* **WHAT YOU WILL DO**:
Without any pictures, output the records exactly as they are.
DATA TO USE START
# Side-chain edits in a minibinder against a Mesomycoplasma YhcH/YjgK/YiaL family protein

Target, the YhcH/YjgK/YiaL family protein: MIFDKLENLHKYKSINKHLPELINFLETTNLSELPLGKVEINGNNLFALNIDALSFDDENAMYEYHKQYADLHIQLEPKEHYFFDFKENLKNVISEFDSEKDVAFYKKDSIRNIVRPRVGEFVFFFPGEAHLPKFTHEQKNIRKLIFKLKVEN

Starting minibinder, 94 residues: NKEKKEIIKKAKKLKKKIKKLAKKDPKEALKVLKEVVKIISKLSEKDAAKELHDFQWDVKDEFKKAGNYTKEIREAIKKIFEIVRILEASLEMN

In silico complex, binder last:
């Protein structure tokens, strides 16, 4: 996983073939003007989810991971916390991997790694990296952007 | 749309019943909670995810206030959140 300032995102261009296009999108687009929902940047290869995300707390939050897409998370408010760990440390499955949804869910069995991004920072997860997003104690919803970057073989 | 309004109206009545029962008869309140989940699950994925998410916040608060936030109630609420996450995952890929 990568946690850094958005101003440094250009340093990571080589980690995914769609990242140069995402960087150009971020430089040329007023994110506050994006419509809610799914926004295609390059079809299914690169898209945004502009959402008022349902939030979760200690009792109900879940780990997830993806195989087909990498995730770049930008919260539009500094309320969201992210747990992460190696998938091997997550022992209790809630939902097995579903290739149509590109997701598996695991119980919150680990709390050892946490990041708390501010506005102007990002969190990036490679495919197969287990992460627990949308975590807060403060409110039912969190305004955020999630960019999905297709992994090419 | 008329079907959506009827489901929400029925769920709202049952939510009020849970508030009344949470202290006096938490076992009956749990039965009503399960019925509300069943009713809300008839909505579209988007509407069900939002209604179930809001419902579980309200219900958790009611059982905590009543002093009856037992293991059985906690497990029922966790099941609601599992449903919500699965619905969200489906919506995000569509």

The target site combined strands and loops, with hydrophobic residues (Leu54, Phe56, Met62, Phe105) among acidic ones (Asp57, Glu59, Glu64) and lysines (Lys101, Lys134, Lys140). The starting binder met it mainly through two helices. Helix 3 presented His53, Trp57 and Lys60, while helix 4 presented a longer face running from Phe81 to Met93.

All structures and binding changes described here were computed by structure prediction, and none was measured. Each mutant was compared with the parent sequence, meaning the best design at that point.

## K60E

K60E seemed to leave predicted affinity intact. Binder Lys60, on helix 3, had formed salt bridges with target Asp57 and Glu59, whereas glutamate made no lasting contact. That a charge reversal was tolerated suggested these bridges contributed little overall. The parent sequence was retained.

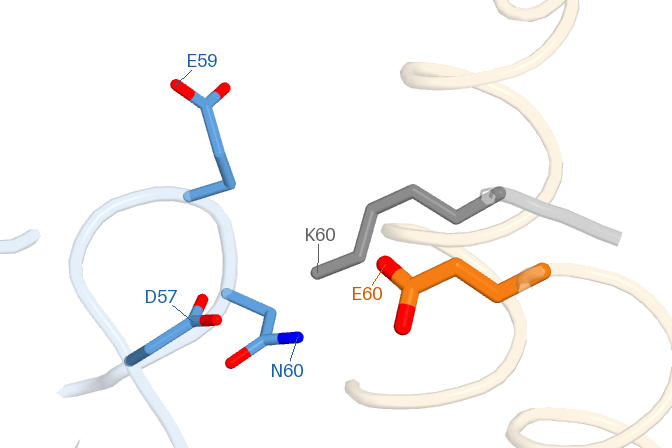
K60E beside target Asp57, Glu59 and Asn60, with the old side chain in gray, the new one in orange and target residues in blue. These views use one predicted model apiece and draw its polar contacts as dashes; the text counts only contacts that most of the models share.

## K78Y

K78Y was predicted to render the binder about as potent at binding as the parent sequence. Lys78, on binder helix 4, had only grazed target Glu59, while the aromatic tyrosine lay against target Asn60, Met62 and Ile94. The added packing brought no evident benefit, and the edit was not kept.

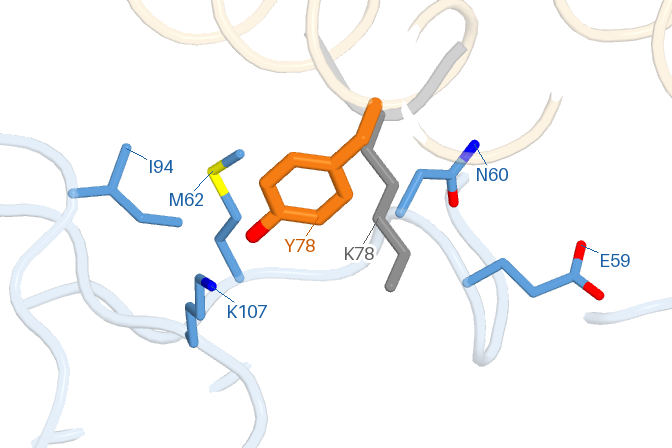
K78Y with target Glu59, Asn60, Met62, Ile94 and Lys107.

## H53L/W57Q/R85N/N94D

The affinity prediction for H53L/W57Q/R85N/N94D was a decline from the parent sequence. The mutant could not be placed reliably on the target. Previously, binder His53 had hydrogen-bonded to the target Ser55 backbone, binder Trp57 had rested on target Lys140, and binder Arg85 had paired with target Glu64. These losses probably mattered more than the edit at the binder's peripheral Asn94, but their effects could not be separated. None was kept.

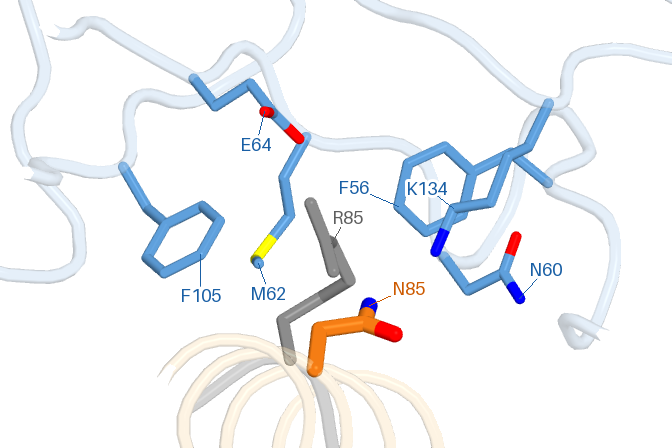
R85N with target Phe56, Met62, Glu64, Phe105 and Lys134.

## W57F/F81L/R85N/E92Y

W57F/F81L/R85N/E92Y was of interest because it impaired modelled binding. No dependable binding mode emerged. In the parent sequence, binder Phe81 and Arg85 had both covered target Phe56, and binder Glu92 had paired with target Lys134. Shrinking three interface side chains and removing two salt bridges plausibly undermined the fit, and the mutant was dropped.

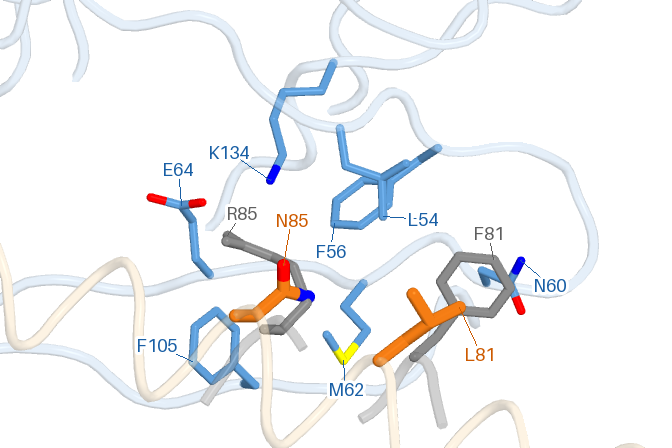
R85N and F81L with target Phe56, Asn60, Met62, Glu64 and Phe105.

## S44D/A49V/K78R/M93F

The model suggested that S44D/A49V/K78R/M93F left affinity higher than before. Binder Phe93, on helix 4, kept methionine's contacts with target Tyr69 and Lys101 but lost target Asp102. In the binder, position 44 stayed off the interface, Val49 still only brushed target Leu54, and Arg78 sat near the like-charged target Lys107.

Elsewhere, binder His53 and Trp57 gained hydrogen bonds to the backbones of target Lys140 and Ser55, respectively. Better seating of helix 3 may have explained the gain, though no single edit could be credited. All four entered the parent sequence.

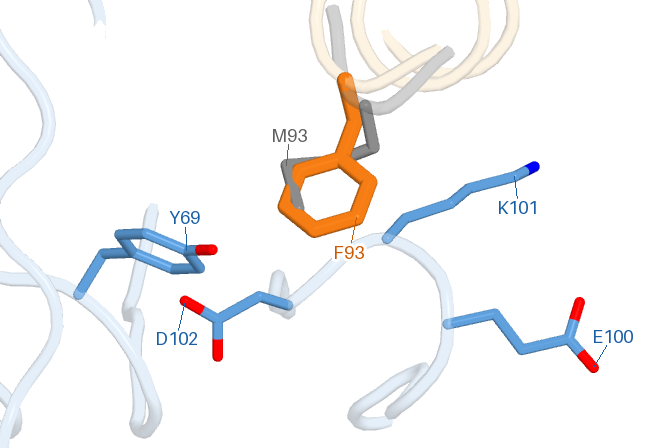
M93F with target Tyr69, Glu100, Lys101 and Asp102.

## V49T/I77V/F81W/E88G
DATA TO USE END
* **EXERCISE OUTPUT**:
# Side-chain edits in a minibinder against a Mesomycoplasma YhcH/YjgK/YiaL family protein

Target, the YhcH/YjgK/YiaL family protein: MIFDKLENLHKYKSINKHLPELINFLETTNLSELPLGKVEINGNNLFALNIDALSFDDENAMYEYHKQYADLHIQLEPKEHYFFDFKENLKNVISEFDSEKDVAFYKKDSIRNIVRPRVGEFVFFFPGEAHLPKFTHEQKNIRKLIFKLKVEN

Starting minibinder, 94 residues: NKEKKEIIKKAKKLKKKIKKLAKKDPKEALKVLKEVVKIISKLSEKDAAKELHDFQWDVKDEFKKAGNYTKEIREAIKKIFEIVRILEASLEMN

In silico complex, binder last:
């Protein structure tokens, strides 16, 4: 996983073939003007989810991971916390991997790694990296952007 | 749309019943909670995810206030959140 300032995102261009296009999108687009929902940047290869995300707390939050897409998370408010760990440390499955949804869910069995991004920072997860997003104690919803970057073989 | 309004109206009545029962008869309140989940699950994925998410916040608060936030109630609420996450995952890929 990568946690850094958005101003440094250009340093990571080589980690995914769609990242140069995402960087150009971020430089040329007023994110506050994006419509809610799914926004295609390059079809299914690169898209945004502009959402008022349902939030979760200690009792109900879940780990997830993806195989087909990498995730770049930008919260539009500094309320969201992210747990992460190696998938091997997550022992209790809630939902097995579903290739149509590109997701598996695991119980919150680990709390050892946490990041708390501010506005102007990002969190990036490679495919197969287990992460627990949308975590807060403060409110039912969190305004955020999630960019999905297709992994090419 | 008329079907959506009827489901929400029925769920709202049952939510009020849970508030009344949470202290006096938490076992009956749990039965009503399960019925509300069943009713809300008839909505579209988007509407069900939002209604179930809001419902579980309200219900958790009611059982905590009543002093009856037992293991059985906690497990029922966790099941609601599992449903919500699965619905969200489906919506995000569509």

The target site combined strands and loops, with hydrophobic residues (Leu54, Phe56, Met62, Phe105) among acidic ones (Asp57, Glu59, Glu64) and lysines (Lys101, Lys134, Lys140). The starting binder met it mainly through two helices. Helix 3 presented His53, Trp57 and Lys60, while helix 4 presented a longer face running from Phe81 to Met93.

All structures and binding changes described here were computed by structure prediction, and none was measured. Each mutant was compared with the parent sequence, meaning the best design at that point.

## K60E

K60E seemed to leave predicted affinity intact. Binder Lys60, on helix 3, had formed salt bridges with target Asp57 and Glu59, whereas glutamate made no lasting contact. That a charge reversal was tolerated suggested these bridges contributed little overall. The parent sequence was retained.

K60E beside target Asp57, Glu59 and Asn60, with the old side chain in gray, the new one in orange and target residues in blue. These views use one predicted model apiece and draw its polar contacts as dashes; the text counts only contacts that most of the models share.

## K78Y

K78Y was predicted to render the binder about as potent at binding as the parent sequence. Lys78, on binder helix 4, had only grazed target Glu59, while the aromatic tyrosine lay against target Asn60, Met62 and Ile94. The added packing brought no evident benefit, and the edit was not kept.

K78Y with target Glu59, Asn60, Met62, Ile94 and Lys107.

## H53L/W57Q/R85N/N94D

The affinity prediction for H53L/W57Q/R85N/N94D was a decline from the parent sequence. The mutant could not be placed reliably on the target. Previously, binder His53 had hydrogen-bonded to the target Ser55 backbone, binder Trp57 had rested on target Lys140, and binder Arg85 had paired with target Glu64. These losses probably mattered more than the edit at the binder's peripheral Asn94, but their effects could not be separated. None was kept.

R85N with target Phe56, Met62, Glu64, Phe105 and Lys134.

## W57F/F81L/R85N/E92Y

W57F/F81L/R85N/E92Y was of interest because it impaired modelled binding. No dependable binding mode emerged. In the parent sequence, binder Phe81 and Arg85 had both covered target Phe56, and binder Glu92 had paired with target Lys134. Shrinking three interface side chains and removing two salt bridges plausibly undermined the fit, and the mutant was dropped.

R85N and F81L with target Phe56, Asn60, Met62, Glu64 and Phe105.

## S44D/A49V/K78R/M93F

The model suggested that S44D/A49V/K78R/M93F left affinity higher than before. Binder Phe93, on helix 4, kept methionine's contacts with target Tyr69 and Lys101 but lost target Asp102. In the binder, position 44 stayed off the interface, Val49 still only brushed target Leu54, and Arg78 sat near the like-charged target Lys107.

Elsewhere, binder His53 and Trp57 gained hydrogen bonds to the backbones of target Lys140 and Ser55, respectively. Better seating of helix 3 may have explained the gain, though no single edit could be credited. All four entered the parent sequence.

M93F with target Tyr69, Glu100, Lys101 and Asp102.

## V49T/I77V/F81W/E88G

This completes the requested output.